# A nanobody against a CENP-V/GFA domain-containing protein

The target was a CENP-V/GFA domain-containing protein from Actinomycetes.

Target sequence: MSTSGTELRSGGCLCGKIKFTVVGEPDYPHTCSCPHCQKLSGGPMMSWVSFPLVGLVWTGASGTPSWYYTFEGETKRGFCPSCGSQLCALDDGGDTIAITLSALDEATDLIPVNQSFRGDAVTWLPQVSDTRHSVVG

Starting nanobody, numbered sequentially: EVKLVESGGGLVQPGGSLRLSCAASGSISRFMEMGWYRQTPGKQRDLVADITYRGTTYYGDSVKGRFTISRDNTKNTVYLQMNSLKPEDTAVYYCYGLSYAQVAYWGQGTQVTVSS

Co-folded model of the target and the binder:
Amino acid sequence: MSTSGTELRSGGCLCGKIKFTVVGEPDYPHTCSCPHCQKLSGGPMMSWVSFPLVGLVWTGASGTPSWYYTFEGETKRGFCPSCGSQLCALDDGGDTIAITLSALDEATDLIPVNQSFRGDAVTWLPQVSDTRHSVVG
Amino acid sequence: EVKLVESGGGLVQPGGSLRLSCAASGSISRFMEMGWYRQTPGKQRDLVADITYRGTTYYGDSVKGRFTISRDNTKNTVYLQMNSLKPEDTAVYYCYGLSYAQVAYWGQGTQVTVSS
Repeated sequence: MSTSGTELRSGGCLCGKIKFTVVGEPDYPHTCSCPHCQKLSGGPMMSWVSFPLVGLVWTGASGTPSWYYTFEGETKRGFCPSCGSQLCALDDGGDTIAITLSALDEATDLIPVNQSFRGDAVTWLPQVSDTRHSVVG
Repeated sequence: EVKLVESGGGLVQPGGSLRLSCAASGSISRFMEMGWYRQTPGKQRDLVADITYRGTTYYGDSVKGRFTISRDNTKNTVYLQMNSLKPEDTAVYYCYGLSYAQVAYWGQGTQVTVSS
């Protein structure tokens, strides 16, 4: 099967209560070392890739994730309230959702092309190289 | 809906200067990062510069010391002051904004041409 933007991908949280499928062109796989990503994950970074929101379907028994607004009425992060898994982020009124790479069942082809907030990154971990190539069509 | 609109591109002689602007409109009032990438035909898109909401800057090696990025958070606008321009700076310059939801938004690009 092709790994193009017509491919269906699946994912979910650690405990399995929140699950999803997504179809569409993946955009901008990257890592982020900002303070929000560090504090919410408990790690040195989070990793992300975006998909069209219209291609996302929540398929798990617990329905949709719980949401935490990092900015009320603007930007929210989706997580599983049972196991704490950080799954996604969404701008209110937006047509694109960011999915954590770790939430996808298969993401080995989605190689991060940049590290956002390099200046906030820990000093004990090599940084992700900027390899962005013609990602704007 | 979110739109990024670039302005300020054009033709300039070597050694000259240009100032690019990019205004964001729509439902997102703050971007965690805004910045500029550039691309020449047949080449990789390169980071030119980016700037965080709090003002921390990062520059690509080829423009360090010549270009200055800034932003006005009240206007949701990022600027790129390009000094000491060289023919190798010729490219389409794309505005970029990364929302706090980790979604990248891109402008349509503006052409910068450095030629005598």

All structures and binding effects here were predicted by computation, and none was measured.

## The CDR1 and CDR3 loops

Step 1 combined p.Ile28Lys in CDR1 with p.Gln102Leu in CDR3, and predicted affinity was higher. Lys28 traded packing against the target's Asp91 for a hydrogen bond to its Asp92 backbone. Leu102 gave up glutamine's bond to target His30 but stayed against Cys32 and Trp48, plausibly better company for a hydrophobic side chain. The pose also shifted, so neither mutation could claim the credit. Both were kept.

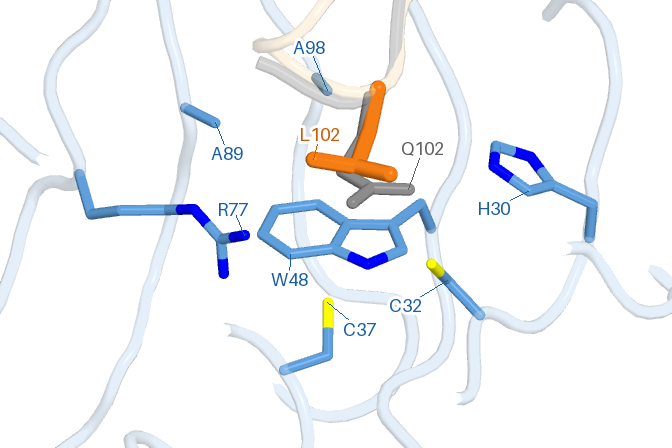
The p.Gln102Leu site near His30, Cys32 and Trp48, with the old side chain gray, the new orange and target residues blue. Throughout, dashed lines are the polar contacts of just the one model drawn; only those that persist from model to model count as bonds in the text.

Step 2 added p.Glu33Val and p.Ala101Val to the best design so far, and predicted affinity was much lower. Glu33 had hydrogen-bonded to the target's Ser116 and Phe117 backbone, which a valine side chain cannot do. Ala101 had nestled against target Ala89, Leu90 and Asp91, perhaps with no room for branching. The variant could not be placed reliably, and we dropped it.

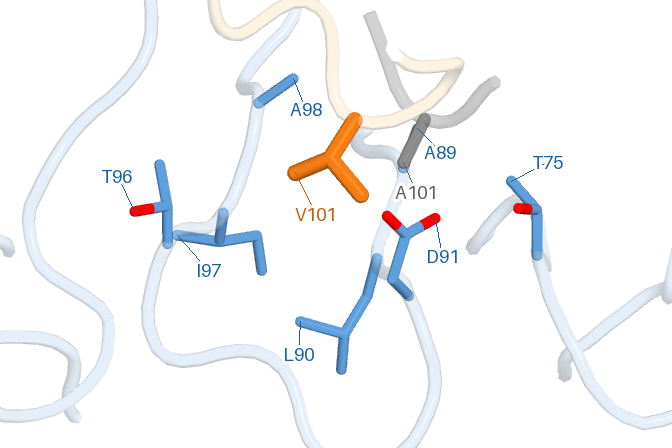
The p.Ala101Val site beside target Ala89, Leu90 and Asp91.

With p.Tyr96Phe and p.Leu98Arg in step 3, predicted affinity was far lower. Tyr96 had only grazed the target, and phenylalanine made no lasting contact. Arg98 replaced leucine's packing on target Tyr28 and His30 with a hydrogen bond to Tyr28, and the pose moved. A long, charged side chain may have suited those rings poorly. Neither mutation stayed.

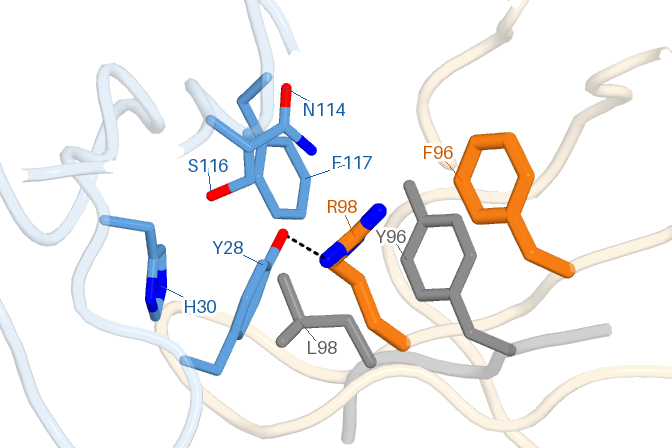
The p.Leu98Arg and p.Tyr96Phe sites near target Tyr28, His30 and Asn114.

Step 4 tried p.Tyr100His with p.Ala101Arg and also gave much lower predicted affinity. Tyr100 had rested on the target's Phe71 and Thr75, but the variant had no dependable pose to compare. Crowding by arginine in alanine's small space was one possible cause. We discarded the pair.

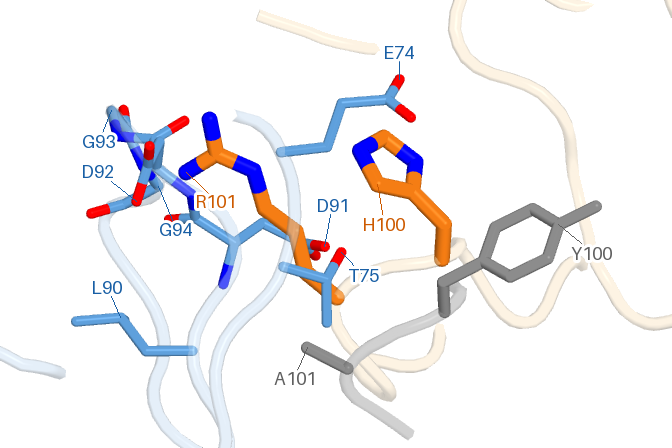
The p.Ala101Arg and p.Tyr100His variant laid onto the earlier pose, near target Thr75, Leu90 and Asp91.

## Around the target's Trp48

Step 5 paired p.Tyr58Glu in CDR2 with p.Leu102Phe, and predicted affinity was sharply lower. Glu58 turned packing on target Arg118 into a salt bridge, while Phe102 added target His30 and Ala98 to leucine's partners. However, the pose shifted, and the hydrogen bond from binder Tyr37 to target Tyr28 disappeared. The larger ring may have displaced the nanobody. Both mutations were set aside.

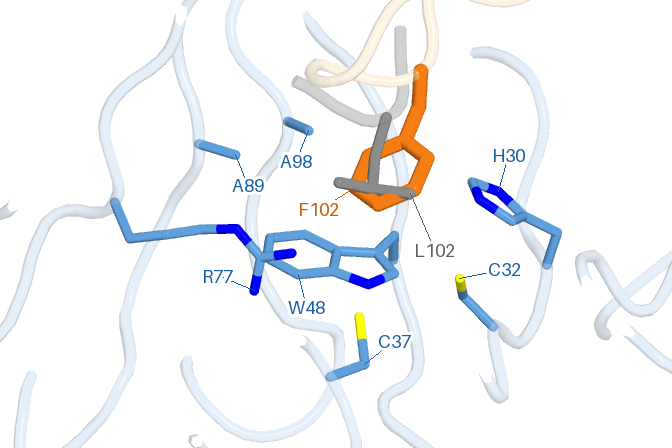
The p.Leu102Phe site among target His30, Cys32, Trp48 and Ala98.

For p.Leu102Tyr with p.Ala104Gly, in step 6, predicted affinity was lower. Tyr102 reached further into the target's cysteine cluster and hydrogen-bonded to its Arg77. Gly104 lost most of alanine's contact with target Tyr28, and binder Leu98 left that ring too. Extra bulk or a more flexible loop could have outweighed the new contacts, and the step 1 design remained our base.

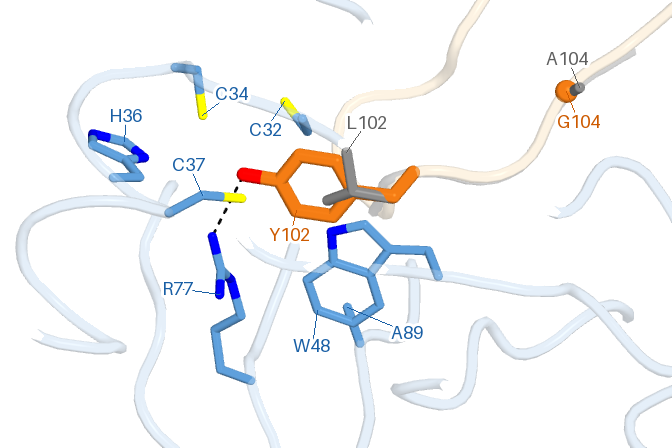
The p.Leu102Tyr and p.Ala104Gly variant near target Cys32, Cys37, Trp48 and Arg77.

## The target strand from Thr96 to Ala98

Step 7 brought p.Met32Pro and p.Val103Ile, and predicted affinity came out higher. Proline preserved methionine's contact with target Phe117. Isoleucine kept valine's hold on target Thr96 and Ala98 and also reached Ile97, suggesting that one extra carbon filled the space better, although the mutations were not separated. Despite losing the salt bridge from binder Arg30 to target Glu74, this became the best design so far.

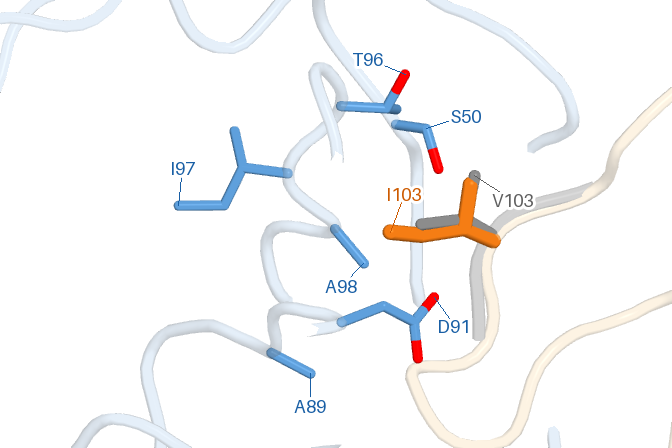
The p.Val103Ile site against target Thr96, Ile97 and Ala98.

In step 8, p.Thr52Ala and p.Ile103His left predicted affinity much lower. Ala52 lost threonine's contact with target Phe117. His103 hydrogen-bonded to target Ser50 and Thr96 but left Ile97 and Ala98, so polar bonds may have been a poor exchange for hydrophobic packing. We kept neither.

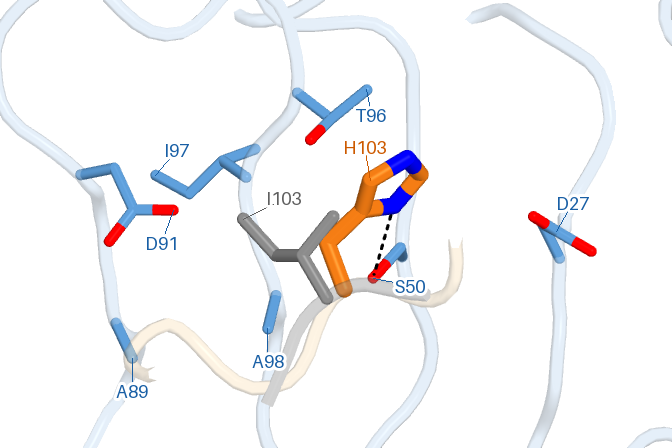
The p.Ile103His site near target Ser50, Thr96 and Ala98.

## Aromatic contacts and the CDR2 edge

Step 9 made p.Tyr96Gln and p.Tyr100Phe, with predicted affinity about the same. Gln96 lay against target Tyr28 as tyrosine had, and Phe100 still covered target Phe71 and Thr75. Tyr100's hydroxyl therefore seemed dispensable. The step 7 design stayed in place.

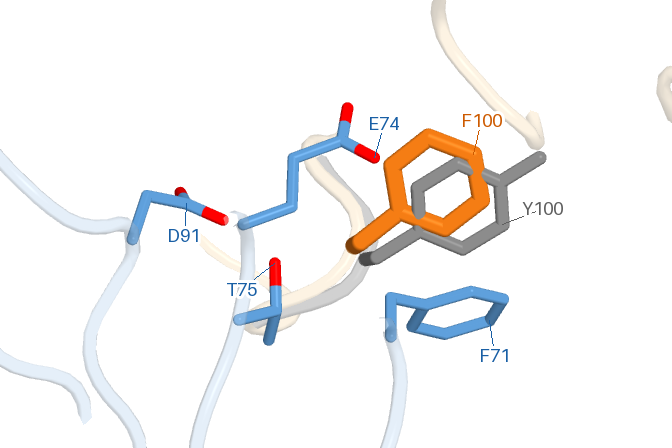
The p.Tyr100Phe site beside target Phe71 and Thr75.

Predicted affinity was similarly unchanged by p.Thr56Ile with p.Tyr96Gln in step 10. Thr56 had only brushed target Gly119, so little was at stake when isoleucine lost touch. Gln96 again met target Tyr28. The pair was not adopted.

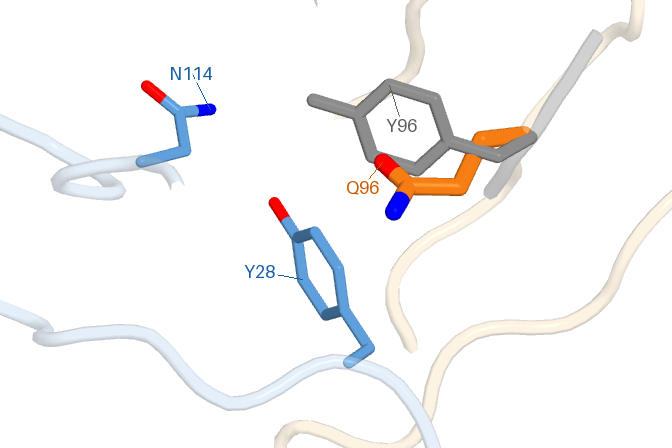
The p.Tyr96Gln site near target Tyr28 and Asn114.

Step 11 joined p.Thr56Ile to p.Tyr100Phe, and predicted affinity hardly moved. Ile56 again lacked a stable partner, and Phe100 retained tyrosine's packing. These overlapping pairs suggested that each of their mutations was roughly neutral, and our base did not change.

──────

[What the exercise asks]: Show the lines above that include "left".

[Your solution]:
For p.Leu102Tyr with p.Ala104Gly, in step 6, predicted affinity was lower. Tyr102 reached further into the target's cysteine cluster and hydrogen-bonded to its Arg77. Gly104 lost most of alanine's contact with target Tyr28, and binder Leu98 left that ring too. Extra bulk or a more flexible loop could have outweighed the new contacts, and the step 1 design remained our base.
In step 8, p.Thr52Ala and p.Ile103His left predicted affinity much lower. Ala52 lost threonine's contact with target Phe117. His103 hydrogen-bonded to target Ser50 and Thr96 but left Ile97 and Ala98, so polar bonds may have been a poor exchange for hydrophobic packing. We kept neither.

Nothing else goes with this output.